Levenchuk stresses in the book that system breakdowns should be shared/agreed upon/collaboratively created by all people who work on the system. And while it's a truism that alignment reduces the need for micro-coordination in projects, the additional benefit of aligning on system breakdowns is that if team members and stakeholders all internalise them as singular Reference frames in their minds, communication becomes even more efficient and losses decrease. Communication without alignment on system breakdowns looks like this:

Vague/fuzzy/idiosyncratic topology of reference frames in the mind of person A → Language (as produced by person A: phrases, speech, text) → (losses in speaking/writing/reading/hearing) → Language (as perceived by person B) → Vague/fuzzy/idiosyncratic topology of reference frames in the mind of person B.
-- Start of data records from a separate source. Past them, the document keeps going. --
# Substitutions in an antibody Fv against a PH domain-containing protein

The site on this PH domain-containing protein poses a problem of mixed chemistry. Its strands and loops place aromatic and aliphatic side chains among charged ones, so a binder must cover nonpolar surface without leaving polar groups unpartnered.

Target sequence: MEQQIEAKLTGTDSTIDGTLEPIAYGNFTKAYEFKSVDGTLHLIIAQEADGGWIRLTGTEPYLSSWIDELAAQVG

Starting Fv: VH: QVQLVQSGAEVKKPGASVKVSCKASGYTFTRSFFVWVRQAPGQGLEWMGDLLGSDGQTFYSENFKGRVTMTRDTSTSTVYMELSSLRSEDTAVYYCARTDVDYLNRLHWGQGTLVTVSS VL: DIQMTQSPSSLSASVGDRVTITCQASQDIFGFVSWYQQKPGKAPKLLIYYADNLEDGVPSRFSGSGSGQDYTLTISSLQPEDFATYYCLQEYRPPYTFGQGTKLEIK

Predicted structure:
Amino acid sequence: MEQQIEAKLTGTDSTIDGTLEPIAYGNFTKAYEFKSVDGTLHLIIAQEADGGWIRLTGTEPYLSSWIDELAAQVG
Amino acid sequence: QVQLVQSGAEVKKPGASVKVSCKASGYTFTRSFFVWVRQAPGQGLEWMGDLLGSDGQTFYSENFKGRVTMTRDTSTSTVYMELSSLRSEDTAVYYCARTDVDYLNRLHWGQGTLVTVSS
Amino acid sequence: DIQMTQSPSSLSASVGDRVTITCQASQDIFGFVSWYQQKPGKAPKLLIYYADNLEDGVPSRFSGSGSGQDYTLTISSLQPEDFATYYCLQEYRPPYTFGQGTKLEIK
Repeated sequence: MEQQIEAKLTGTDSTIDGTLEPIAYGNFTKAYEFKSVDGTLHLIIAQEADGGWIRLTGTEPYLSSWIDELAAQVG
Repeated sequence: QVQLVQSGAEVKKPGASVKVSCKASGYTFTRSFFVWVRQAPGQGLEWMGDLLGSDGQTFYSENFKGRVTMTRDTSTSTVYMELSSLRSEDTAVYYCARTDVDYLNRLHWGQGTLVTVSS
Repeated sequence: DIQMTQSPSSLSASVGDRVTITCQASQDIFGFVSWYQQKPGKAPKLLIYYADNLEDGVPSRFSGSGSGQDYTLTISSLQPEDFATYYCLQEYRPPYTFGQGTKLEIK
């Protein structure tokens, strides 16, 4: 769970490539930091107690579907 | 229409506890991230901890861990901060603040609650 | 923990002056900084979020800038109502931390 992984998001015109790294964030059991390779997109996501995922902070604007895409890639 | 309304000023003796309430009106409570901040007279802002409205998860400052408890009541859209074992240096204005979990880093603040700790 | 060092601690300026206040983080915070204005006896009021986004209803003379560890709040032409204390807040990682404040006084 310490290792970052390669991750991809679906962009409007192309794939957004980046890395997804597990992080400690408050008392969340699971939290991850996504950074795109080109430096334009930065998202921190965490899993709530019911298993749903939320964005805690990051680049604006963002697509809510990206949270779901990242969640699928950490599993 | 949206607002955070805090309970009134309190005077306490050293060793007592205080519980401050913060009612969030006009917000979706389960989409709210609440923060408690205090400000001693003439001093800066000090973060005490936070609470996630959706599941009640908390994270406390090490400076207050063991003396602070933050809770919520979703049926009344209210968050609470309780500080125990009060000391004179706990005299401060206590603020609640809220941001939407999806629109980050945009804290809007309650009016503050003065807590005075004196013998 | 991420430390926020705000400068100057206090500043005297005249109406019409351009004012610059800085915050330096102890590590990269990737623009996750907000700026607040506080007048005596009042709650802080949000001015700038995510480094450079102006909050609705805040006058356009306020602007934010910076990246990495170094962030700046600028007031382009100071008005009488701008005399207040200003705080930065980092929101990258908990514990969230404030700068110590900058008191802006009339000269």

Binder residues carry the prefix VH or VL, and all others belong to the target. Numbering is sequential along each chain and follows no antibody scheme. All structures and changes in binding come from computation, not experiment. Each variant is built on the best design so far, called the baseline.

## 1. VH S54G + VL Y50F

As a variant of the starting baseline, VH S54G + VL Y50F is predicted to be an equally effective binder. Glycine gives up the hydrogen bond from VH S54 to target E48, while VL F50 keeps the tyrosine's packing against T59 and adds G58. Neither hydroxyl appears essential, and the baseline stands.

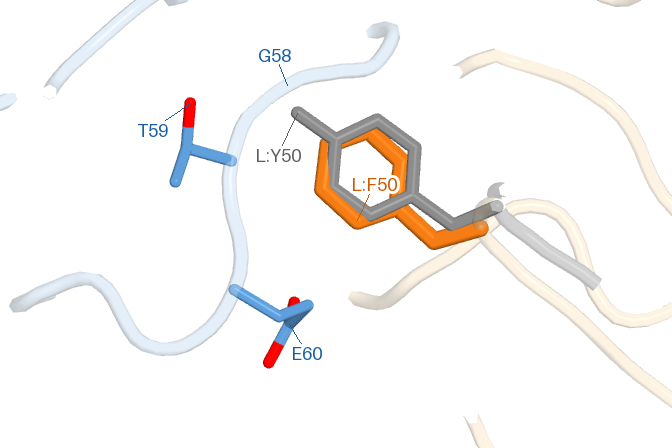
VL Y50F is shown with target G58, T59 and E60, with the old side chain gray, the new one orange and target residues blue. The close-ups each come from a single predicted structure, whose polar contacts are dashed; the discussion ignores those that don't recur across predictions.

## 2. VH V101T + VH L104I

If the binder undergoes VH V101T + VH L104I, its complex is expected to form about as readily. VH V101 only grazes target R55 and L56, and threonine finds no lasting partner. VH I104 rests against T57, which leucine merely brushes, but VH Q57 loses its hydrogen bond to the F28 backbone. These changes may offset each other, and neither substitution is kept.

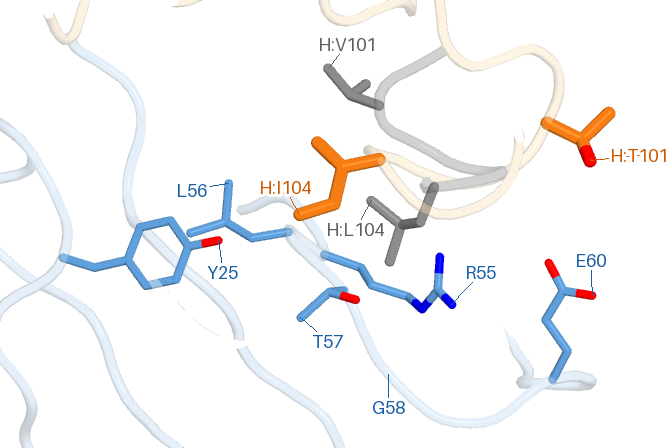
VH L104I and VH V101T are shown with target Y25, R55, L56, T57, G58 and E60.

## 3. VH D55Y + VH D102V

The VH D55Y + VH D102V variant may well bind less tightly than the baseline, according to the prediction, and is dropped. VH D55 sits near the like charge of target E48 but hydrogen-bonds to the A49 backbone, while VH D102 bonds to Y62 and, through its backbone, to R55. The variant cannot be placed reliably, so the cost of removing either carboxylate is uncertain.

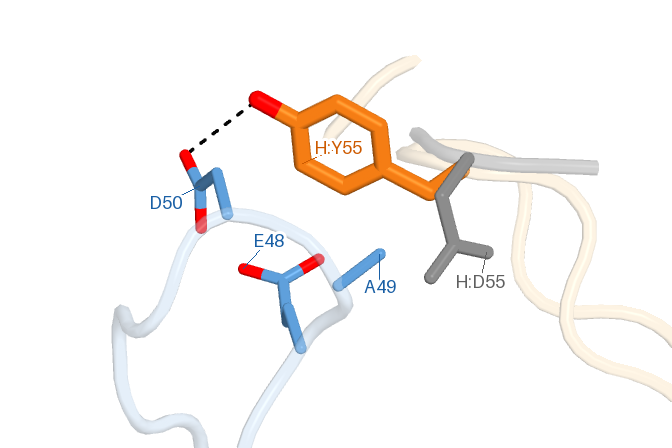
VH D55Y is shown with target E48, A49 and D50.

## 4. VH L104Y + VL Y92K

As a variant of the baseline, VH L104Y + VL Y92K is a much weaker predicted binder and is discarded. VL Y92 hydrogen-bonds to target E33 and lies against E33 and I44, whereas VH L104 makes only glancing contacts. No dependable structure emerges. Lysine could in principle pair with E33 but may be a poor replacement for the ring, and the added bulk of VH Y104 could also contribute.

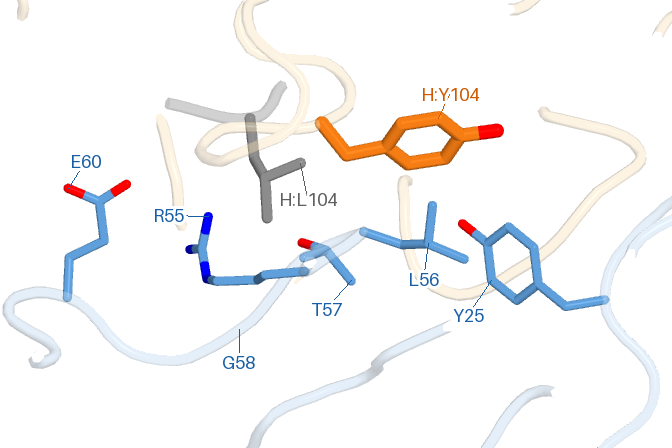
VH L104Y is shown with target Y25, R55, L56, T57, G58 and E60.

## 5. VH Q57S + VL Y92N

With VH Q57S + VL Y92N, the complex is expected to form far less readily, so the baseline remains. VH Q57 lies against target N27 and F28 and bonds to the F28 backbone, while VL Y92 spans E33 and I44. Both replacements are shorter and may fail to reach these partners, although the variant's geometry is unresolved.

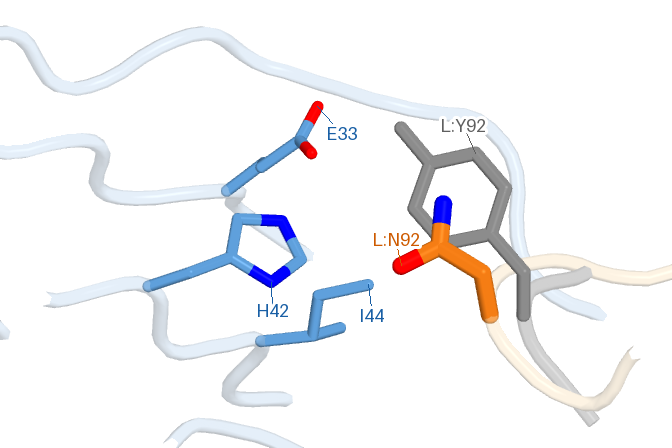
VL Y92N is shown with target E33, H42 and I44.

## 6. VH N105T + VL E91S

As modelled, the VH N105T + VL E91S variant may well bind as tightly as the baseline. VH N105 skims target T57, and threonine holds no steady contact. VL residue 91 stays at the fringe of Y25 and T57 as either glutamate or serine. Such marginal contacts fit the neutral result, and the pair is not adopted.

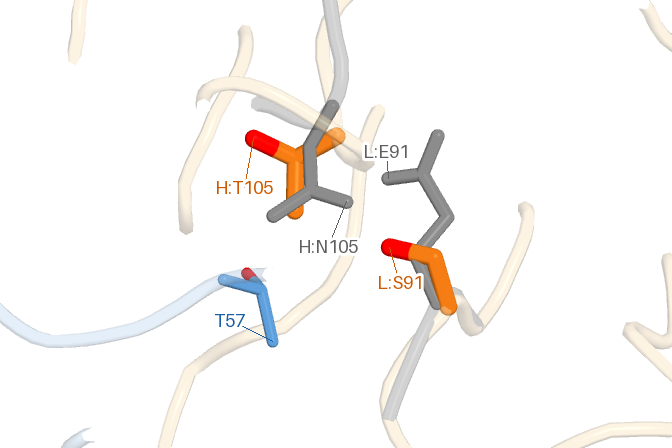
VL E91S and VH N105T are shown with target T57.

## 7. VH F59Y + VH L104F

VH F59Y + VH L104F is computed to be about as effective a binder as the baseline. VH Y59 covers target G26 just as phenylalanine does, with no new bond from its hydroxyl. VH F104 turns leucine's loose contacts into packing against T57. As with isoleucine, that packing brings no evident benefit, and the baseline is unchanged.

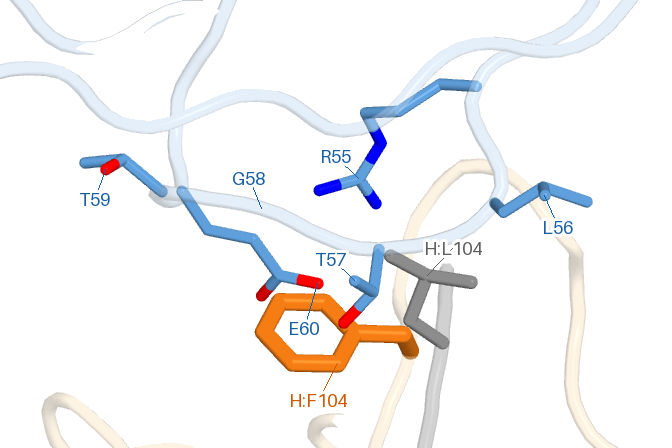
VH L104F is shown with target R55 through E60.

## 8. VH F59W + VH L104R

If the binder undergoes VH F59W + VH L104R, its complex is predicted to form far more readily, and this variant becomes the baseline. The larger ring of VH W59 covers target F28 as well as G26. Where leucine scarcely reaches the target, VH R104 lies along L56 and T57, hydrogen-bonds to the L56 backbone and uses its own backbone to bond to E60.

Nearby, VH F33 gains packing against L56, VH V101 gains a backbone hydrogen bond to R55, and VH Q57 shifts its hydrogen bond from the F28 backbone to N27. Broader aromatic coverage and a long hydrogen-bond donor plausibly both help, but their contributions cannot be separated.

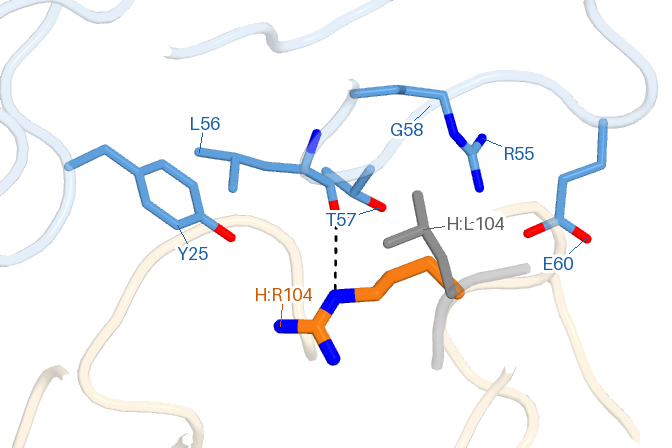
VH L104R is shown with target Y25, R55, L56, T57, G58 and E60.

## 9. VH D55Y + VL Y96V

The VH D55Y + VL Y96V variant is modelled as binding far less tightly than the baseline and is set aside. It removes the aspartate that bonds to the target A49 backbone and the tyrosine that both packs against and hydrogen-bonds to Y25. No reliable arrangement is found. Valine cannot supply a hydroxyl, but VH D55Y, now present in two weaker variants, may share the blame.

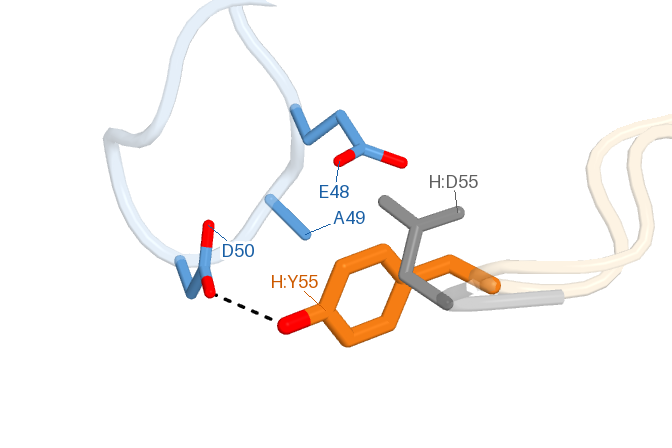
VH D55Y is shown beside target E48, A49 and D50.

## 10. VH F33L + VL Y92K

The problem here is that since the topology (and the set) of reference frames in the mind of person B is different from those in the mind of person A, any losses and mistakes are exacerbated. Also, in long chains of communication, person A → person B → person C, the message gets transformed because there is no shared internal "base" in the minds of these people. This is the Chinese whispers effect.

When, on the contrary, people have similar reference frames of system breakdowns in their minds, mistakes during communication are likely contained much better: the receiver needs to "pigeonhole" the message into the same topology of reference frames as from which it originated. Mistakes in the message (remember: a message is a pathway in or across the reference frames) should often be effectively "error-corrected" to the original message. Also, multi-stage communication when all people in the chain share a map of reference frames (system breakdowns) should be much more reliable: errors should not amplify as quickly as in the case when these people don't share reference frames.